Densification of Large Pores: II, Driving Potentials and Kinetics

Abstract

A kinetic analysis of densification is presented for the case of isolated, identical pores separated by dense, polyerystal‐line material where the grain size is a variable (smaller to larger, relative to the pore size). The analysis includes the influence of both grain growth and mass transport rates on the driving potential for mass transport to the pore. For the expected condition where the rate of grain growth is much greater than the rate of pore shrinkage, it is shown that the driving potential is relatively independent of pore surface curvature, and approaches (2γ_s/R_po) sin (ψ_e/2) during grain growth, where γ_s is the surface energy per unit area of the material, ψ_e is the dihedral angle, and R_po is the initial pore radius.
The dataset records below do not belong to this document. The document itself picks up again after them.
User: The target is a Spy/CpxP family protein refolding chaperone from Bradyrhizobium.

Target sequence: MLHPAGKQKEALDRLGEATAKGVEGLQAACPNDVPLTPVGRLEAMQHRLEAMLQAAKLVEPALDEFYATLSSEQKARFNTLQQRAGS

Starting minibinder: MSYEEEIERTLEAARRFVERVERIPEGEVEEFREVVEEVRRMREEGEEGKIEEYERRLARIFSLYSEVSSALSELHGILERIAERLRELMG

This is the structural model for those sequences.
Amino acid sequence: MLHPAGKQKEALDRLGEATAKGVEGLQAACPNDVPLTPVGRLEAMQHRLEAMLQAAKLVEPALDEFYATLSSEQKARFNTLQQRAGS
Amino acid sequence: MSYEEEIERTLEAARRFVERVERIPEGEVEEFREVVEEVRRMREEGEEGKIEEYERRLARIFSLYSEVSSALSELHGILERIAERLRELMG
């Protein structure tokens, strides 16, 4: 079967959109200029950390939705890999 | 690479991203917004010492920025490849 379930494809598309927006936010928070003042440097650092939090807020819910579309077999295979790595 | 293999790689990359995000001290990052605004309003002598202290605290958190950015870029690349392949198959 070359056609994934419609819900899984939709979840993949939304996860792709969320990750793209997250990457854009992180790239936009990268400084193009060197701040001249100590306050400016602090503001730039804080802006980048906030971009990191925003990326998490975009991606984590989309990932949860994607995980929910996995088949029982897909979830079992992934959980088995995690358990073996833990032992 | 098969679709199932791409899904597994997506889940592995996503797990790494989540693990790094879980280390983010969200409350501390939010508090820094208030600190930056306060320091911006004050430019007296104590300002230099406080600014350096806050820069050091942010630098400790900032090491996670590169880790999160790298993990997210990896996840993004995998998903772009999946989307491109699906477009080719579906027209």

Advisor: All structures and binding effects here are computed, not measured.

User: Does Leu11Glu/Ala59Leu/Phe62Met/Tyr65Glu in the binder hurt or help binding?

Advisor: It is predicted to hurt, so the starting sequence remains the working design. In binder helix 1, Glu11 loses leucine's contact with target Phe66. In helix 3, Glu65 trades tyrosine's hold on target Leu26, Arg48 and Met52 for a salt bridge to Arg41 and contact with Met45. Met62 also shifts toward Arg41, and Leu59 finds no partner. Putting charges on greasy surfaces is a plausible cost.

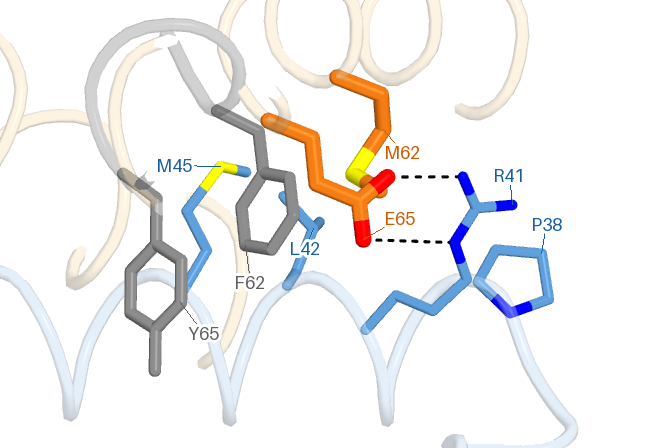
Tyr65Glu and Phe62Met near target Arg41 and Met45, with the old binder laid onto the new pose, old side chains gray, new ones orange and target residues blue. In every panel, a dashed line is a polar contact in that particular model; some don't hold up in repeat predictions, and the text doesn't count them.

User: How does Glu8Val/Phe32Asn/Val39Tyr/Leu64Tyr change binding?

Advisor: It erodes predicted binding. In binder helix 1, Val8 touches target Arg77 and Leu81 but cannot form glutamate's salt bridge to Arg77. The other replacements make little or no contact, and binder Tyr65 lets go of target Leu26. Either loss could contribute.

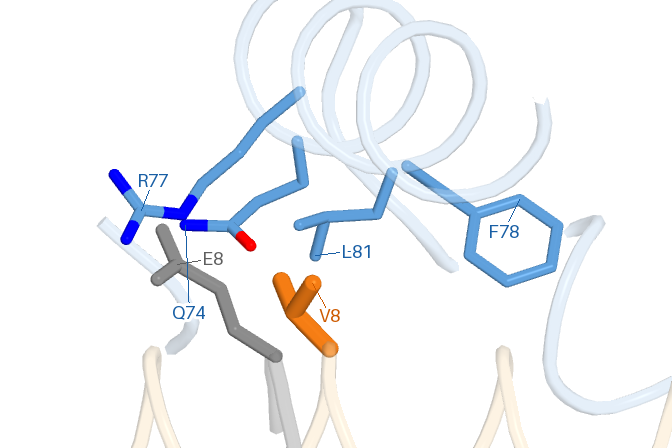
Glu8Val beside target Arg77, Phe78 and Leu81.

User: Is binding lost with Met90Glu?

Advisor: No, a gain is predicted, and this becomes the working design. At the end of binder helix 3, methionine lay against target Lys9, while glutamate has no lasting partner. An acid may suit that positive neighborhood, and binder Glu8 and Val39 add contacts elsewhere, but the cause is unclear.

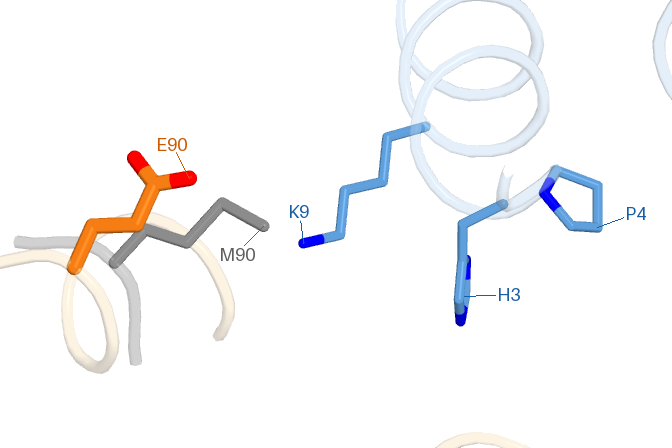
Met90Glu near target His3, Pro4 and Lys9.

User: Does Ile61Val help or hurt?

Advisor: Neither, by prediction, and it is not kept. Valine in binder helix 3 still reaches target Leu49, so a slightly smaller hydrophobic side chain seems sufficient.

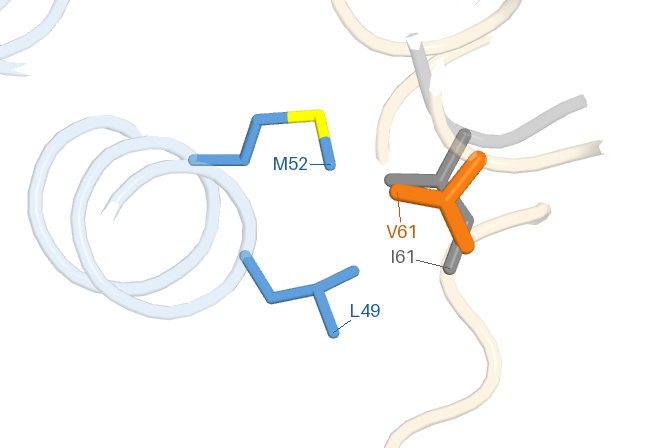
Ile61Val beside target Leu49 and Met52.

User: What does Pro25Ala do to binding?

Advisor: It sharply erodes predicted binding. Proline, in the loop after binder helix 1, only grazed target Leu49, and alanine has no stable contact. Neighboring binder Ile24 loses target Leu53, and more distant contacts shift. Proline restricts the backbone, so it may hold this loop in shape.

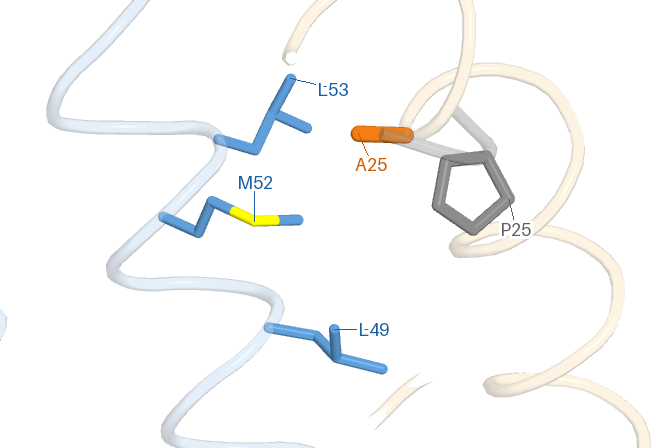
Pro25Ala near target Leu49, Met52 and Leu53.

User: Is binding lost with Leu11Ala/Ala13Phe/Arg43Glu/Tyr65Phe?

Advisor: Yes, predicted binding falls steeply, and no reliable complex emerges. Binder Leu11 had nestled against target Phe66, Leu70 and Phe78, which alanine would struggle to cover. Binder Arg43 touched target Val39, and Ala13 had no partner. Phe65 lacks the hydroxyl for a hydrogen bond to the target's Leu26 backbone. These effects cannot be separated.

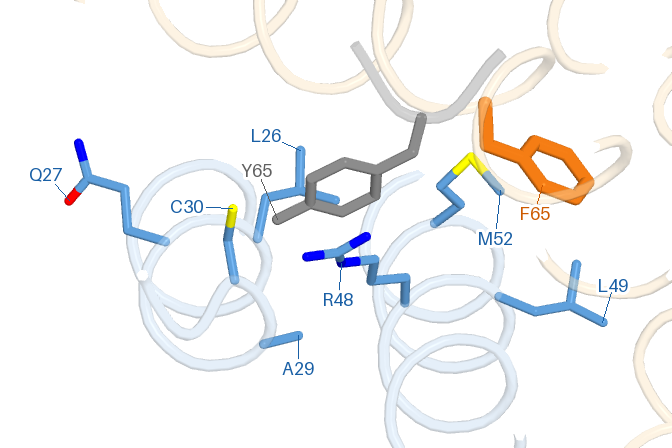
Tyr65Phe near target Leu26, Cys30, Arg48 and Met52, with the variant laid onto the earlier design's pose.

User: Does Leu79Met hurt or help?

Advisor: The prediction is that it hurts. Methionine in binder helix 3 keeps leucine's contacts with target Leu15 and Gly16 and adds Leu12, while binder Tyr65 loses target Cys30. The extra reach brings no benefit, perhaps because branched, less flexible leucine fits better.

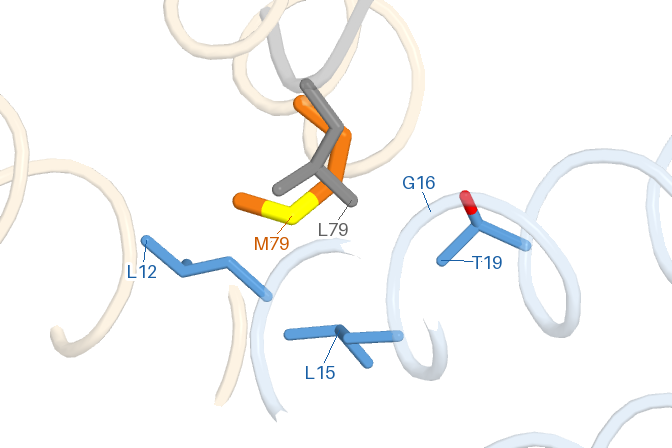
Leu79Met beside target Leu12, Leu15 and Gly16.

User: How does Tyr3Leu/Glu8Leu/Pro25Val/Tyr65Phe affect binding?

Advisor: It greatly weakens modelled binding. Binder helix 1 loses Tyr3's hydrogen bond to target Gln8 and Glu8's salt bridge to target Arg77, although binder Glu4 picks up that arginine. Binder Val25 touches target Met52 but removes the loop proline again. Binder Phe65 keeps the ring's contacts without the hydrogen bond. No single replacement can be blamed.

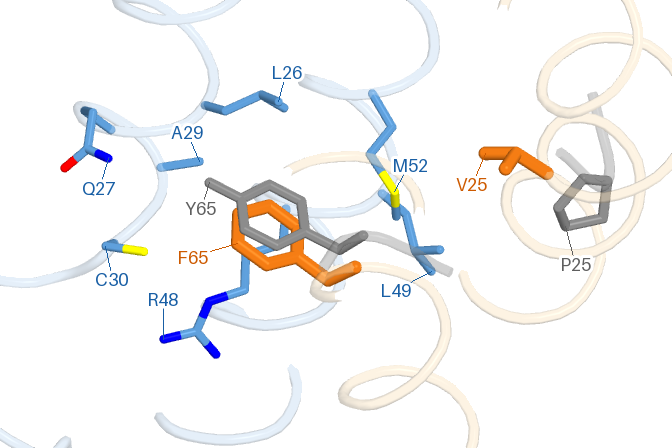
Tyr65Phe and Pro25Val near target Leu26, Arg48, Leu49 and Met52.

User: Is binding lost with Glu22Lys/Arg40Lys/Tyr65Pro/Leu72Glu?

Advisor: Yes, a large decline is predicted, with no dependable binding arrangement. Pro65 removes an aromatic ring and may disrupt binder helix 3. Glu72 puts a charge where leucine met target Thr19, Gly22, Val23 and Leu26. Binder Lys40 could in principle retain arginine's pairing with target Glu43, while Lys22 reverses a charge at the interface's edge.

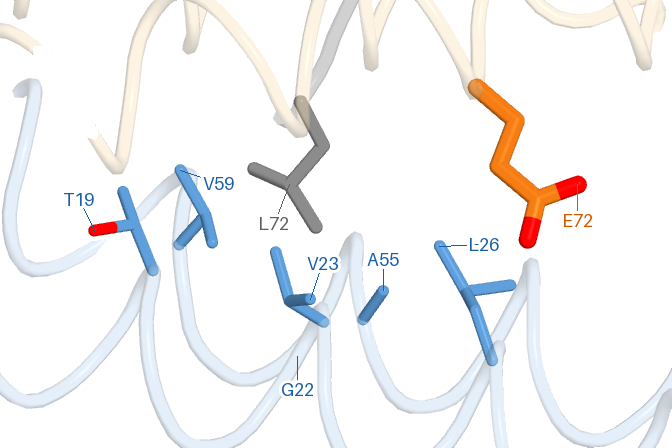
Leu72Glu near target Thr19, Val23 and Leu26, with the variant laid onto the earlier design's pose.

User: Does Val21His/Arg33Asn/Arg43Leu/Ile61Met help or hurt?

Using this driving potential, an expression is derived for the current densification rate. The proposed mechanism for mass transport is radial diffusion through a spherical polycrystalline unit cell containing a spherical pore, where diffusion is restricted to grain boundaries that intersect the pore. The expression includes the average separation distance between pores and the grain boundary area intersecting each pore. This expression is in qualitative agreement for data reported in Part I for a Zr(3Y)O₂ material where the grain size is always smaller than the pore size, and a Zr(8Y)O₂ material where the grain size is larger than the pore size.